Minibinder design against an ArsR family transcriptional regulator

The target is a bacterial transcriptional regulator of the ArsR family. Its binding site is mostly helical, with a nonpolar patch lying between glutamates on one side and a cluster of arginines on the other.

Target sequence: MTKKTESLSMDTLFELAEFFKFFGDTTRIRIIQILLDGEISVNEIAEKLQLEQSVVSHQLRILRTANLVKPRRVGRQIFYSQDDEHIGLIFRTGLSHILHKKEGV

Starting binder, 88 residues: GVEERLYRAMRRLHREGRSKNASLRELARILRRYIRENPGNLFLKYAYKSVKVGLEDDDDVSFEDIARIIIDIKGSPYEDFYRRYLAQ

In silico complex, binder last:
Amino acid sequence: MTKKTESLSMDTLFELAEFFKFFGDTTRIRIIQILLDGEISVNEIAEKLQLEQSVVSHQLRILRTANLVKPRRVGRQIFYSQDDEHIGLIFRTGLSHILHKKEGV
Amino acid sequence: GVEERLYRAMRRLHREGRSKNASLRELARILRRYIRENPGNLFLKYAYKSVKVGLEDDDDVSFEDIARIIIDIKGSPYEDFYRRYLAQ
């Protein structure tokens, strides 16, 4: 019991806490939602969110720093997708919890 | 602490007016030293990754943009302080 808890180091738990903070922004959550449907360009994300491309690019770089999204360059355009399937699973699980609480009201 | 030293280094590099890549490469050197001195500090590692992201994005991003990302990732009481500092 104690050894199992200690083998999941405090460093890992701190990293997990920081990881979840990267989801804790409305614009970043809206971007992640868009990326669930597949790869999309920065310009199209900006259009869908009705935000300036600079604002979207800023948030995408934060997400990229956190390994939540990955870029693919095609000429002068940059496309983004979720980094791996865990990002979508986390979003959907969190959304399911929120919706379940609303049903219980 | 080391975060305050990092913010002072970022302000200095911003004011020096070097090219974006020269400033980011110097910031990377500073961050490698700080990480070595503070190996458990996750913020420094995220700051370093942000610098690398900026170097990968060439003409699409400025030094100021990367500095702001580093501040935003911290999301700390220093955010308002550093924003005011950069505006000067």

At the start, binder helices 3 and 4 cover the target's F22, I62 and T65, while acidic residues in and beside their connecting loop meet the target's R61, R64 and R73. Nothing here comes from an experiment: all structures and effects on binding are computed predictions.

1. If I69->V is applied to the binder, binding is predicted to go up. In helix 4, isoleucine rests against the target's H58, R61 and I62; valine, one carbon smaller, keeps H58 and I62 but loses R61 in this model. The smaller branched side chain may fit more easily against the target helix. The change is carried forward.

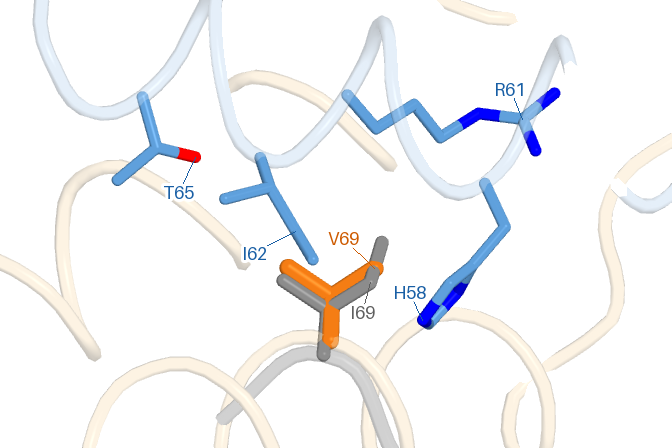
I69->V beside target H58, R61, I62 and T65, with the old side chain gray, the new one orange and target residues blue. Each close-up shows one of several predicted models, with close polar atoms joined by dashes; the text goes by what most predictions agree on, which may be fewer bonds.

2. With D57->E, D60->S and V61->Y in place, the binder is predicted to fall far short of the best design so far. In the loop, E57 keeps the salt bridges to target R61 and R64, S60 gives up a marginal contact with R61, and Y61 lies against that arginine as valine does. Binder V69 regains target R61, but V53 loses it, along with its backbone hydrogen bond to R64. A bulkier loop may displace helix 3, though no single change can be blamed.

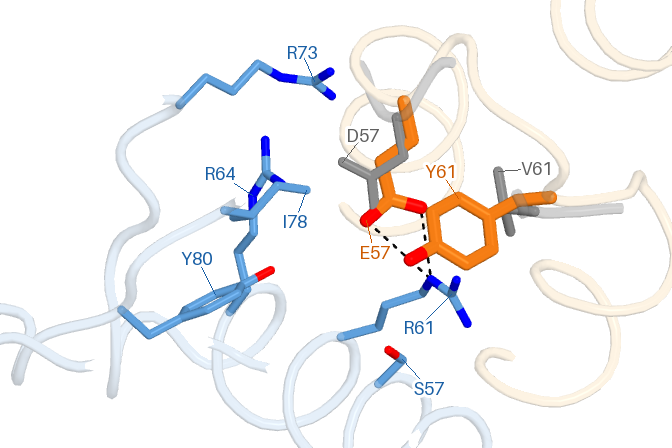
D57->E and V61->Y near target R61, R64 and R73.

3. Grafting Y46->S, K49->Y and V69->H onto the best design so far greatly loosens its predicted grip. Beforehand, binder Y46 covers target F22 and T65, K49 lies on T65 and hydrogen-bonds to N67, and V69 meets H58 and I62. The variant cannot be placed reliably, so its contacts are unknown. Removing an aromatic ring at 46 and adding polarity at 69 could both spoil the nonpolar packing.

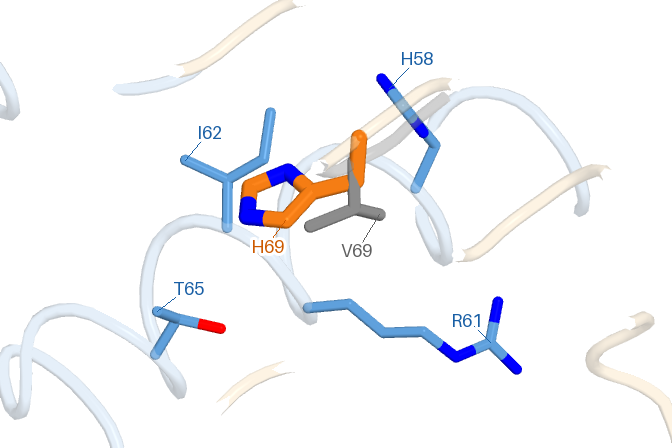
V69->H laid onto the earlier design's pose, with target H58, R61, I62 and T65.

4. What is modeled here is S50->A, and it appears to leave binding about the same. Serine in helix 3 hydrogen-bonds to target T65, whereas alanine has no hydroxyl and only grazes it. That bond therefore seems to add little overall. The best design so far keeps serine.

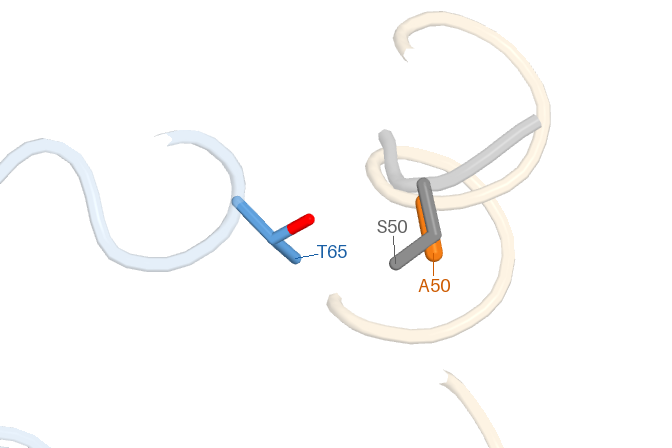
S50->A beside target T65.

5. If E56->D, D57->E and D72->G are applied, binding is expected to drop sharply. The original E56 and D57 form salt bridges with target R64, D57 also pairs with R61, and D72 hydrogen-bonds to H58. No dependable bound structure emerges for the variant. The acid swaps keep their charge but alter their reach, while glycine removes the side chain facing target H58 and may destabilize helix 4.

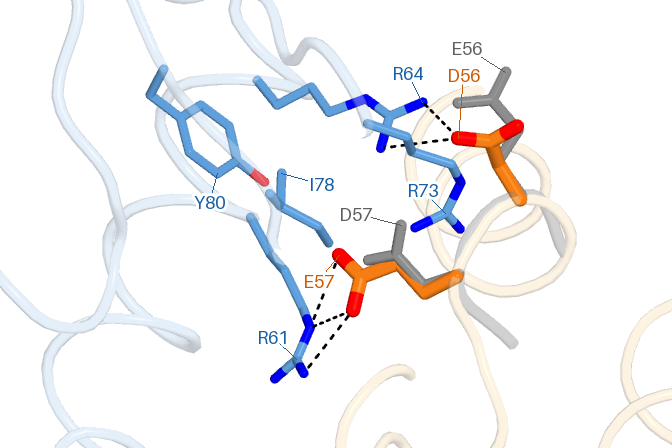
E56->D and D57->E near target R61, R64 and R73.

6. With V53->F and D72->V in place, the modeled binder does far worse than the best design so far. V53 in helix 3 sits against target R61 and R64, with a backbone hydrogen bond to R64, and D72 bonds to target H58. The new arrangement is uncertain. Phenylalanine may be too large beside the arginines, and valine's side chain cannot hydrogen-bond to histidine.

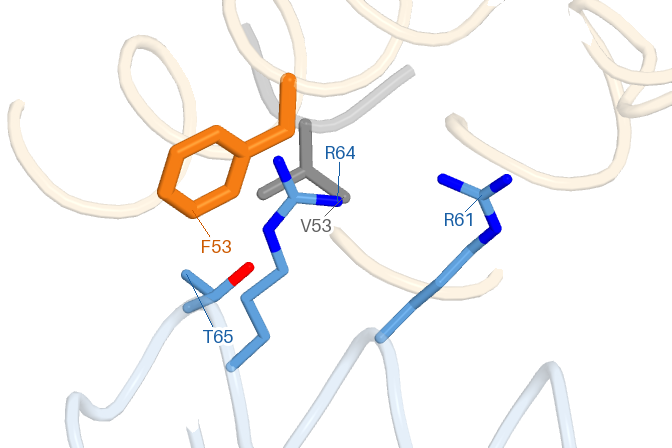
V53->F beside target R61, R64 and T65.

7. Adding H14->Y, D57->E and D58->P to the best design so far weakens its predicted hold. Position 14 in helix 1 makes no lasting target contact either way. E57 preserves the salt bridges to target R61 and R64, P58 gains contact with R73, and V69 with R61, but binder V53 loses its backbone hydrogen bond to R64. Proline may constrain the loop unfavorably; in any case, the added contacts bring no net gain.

────────────────────

## EXERCISE REQUIREMENTS
Only the lines containing "loop" are needed; pull them out of the listing.

## PROBLEM SOLUTION
At the start, binder helices 3 and 4 cover the target's F22, I62 and T65, while acidic residues in and beside their connecting loop meet the target's R61, R64 and R73. Nothing here comes from an experiment: all structures and effects on binding are computed predictions.
2. With D57->E, D60->S and V61->Y in place, the binder is predicted to fall far short of the best design so far. In the loop, E57 keeps the salt bridges to target R61 and R64, S60 gives up a marginal contact with R61, and Y61 lies against that arginine as valine does. Binder V69 regains target R61, but V53 loses it, along with its backbone hydrogen bond to R64. A bulkier loop may displace helix 3, though no single change can be blamed.
7. Adding H14->Y, D57->E and D58->P to the best design so far weakens its predicted hold. Position 14 in helix 1 makes no lasting target contact either way. E57 preserves the salt bridges to target R61 and R64, P58 gains contact with R73, and V69 with R61, but binder V53 loses its backbone hydrogen bond to R64. Proline may constrain the loop unfavorably; in any case, the added contacts bring no net gain.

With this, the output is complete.